What is expected:
Although the entries contain pictures, your copy should hold only their exact text.

Data extracted from a collection:

────

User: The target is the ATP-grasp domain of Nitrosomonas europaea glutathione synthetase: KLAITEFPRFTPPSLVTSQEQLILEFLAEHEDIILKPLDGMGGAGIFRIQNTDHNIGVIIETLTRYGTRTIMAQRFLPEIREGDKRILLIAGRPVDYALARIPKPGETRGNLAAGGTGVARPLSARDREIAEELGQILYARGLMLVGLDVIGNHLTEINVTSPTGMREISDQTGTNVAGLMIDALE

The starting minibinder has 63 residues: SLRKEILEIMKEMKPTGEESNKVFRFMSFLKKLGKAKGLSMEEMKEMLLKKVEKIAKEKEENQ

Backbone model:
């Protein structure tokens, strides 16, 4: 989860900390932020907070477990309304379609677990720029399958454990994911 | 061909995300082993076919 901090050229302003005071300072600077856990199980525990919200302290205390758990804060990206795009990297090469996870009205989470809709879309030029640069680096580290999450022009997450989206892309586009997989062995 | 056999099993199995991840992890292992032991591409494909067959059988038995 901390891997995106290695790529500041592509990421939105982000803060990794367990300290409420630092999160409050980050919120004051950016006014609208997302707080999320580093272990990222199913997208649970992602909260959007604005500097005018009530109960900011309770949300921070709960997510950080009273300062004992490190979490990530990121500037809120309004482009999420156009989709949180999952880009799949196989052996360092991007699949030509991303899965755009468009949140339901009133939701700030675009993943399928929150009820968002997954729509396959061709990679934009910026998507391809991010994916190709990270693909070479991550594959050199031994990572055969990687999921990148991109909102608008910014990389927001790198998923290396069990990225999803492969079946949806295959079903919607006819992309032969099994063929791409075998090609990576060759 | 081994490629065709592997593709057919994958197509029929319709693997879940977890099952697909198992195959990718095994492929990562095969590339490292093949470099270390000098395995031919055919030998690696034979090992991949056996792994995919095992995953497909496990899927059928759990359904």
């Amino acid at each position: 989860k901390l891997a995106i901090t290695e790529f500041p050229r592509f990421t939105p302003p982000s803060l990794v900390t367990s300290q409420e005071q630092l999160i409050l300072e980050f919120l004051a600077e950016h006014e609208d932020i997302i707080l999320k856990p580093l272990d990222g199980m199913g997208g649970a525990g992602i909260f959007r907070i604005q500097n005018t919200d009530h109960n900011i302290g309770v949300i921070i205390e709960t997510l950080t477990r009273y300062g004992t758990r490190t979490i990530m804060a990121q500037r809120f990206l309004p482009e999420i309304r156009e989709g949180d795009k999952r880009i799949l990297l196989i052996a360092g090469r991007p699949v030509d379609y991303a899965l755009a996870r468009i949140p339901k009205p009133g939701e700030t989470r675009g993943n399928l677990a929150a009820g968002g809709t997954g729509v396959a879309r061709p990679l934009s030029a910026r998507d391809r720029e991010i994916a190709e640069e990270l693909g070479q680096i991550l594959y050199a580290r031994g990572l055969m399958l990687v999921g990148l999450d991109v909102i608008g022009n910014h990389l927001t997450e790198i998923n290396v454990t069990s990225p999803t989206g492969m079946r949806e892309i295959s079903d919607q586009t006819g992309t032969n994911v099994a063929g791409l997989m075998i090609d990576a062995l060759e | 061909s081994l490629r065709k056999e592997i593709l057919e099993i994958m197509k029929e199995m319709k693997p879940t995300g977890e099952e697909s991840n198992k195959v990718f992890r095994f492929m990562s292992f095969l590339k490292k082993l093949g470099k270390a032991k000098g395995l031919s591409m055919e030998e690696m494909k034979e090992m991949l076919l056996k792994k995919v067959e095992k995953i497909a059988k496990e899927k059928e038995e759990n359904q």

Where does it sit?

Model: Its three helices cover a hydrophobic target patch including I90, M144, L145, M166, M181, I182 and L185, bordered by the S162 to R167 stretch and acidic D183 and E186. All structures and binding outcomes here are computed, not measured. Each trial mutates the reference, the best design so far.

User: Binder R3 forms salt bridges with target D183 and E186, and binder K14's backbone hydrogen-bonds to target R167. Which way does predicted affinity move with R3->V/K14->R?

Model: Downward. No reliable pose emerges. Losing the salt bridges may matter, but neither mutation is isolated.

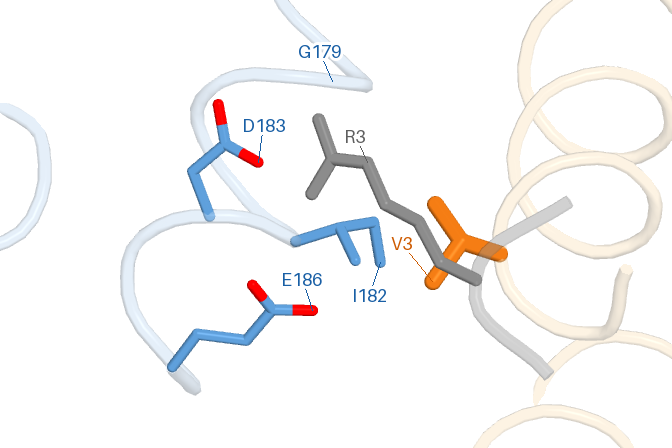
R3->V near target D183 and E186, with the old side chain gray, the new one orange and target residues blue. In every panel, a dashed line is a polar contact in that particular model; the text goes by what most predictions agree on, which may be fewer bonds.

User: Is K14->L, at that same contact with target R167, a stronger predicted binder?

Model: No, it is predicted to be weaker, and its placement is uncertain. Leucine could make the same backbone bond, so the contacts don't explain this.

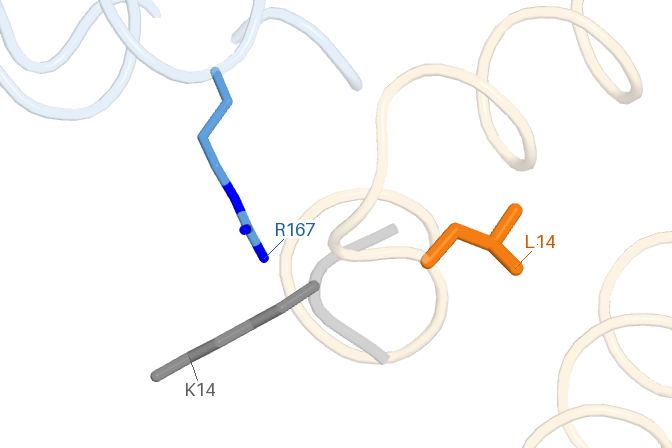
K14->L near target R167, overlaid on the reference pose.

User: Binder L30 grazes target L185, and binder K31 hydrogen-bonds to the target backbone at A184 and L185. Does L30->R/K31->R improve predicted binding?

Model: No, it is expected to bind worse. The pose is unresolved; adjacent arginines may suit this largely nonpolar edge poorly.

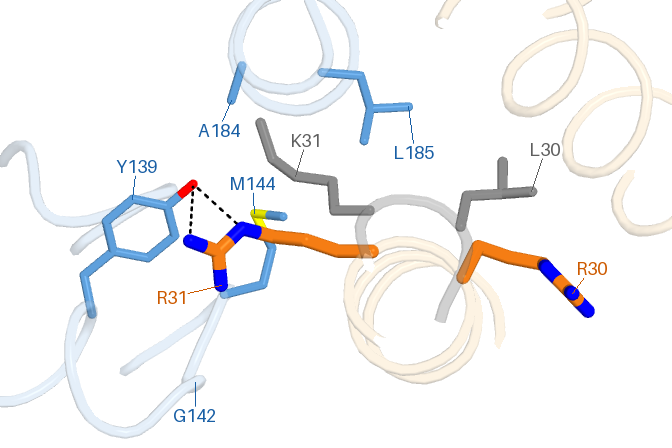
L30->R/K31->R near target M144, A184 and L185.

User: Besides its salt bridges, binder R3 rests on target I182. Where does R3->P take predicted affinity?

────

Response for this exercise:
User: The target is the ATP-grasp domain of Nitrosomonas europaea glutathione synthetase: KLAITEFPRFTPPSLVTSQEQLILEFLAEHEDIILKPLDGMGGAGIFRIQNTDHNIGVIIETLTRYGTRTIMAQRFLPEIREGDKRILLIAGRPVDYALARIPKPGETRGNLAAGGTGVARPLSARDREIAEELGQILYARGLMLVGLDVIGNHLTEINVTSPTGMREISDQTGTNVAGLMIDALE

The starting minibinder has 63 residues: SLRKEILEIMKEMKPTGEESNKVFRFMSFLKKLGKAKGLSMEEMKEMLLKKVEKIAKEKEENQ

Backbone model:
């Protein structure tokens, strides 16, 4: 989860900390932020907070477990309304379609677990720029399958454990994911 | 061909995300082993076919 901090050229302003005071300072600077856990199980525990919200302290205390758990804060990206795009990297090469996870009205989470809709879309030029640069680096580290999450022009997450989206892309586009997989062995 | 056999099993199995991840992890292992032991591409494909067959059988038995 901390891997995106290695790529500041592509990421939105982000803060990794367990300290409420630092999160409050980050919120004051950016006014609208997302707080999320580093272990990222199913997208649970992602909260959007604005500097005018009530109960900011309770949300921070709960997510950080009273300062004992490190979490990530990121500037809120309004482009999420156009989709949180999952880009799949196989052996360092991007699949030509991303899965755009468009949140339901009133939701700030675009993943399928929150009820968002997954729509396959061709990679934009910026998507391809991010994916190709990270693909070479991550594959050199031994990572055969990687999921990148991109909102608008910014990389927001790198998923290396069990990225999803492969079946949806295959079903919607006819992309032969099994063929791409075998090609990576060759 | 081994490629065709592997593709057919994958197509029929319709693997879940977890099952697909198992195959990718095994492929990562095969590339490292093949470099270390000098395995031919055919030998690696034979090992991949056996792994995919095992995953497909496990899927059928759990359904």
């Amino acid at each position: 989860k901390l891997a995106i901090t290695e790529f500041p050229r592509f990421t939105p302003p982000s803060l990794v900390t367990s300290q409420e005071q630092l999160i409050l300072e980050f919120l004051a600077e950016h006014e609208d932020i997302i707080l999320k856990p580093l272990d990222g199980m199913g997208g649970a525990g992602i909260f959007r907070i604005q500097n005018t919200d009530h109960n900011i302290g309770v949300i921070i205390e709960t997510l950080t477990r009273y300062g004992t758990r490190t979490i990530m804060a990121q500037r809120f990206l309004p482009e999420i309304r156009e989709g949180d795009k999952r880009i799949l990297l196989i052996a360092g090469r991007p699949v030509d379609y991303a899965l755009a996870r468009i949140p339901k009205p009133g939701e700030t989470r675009g993943n399928l677990a929150a009820g968002g809709t997954g729509v396959a879309r061709p990679l934009s030029a910026r998507d391809r720029e991010i994916a190709e640069e990270l693909g070479q680096i991550l594959y050199a580290r031994g990572l055969m399958l990687v999921g990148l999450d991109v909102i608008g022009n910014h990389l927001t997450e790198i998923n290396v454990t069990s990225p999803t989206g492969m079946r949806e892309i295959s079903d919607q586009t006819g992309t032969n994911v099994a063929g791409l997989m075998i090609d990576a062995l060759e | 061909s081994l490629r065709k056999e592997i593709l057919e099993i994958m197509k029929e199995m319709k693997p879940t995300g977890e099952e697909s991840n198992k195959v990718f992890r095994f492929m990562s292992f095969l590339k490292k082993l093949g470099k270390a032991k000098g395995l031919s591409m055919e030998e690696m494909k034979e090992m991949l076919l056996k792994k995919v067959e095992k995953i497909a059988k496990e899927k059928e038995e759990n359904q």

Where does it sit?

Model: Its three helices cover a hydrophobic target patch including I90, M144, L145, M166, M181, I182 and L185, bordered by the S162 to R167 stretch and acidic D183 and E186. All structures and binding outcomes here are computed, not measured. Each trial mutates the reference, the best design so far.

User: Binder R3 forms salt bridges with target D183 and E186, and binder K14's backbone hydrogen-bonds to target R167. Which way does predicted affinity move with R3->V/K14->R?

Model: Downward. No reliable pose emerges. Losing the salt bridges may matter, but neither mutation is isolated.

R3->V near target D183 and E186, with the old side chain gray, the new one orange and target residues blue. In every panel, a dashed line is a polar contact in that particular model; the text goes by what most predictions agree on, which may be fewer bonds.

User: Is K14->L, at that same contact with target R167, a stronger predicted binder?

Model: No, it is predicted to be weaker, and its placement is uncertain. Leucine could make the same backbone bond, so the contacts don't explain this.

K14->L near target R167, overlaid on the reference pose.

User: Binder L30 grazes target L185, and binder K31 hydrogen-bonds to the target backbone at A184 and L185. Does L30->R/K31->R improve predicted binding?

Model: No, it is expected to bind worse. The pose is unresolved; adjacent arginines may suit this largely nonpolar edge poorly.

L30->R/K31->R near target M144, A184 and L185.

User: Besides its salt bridges, binder R3 rests on target I182. Where does R3->P take predicted affinity?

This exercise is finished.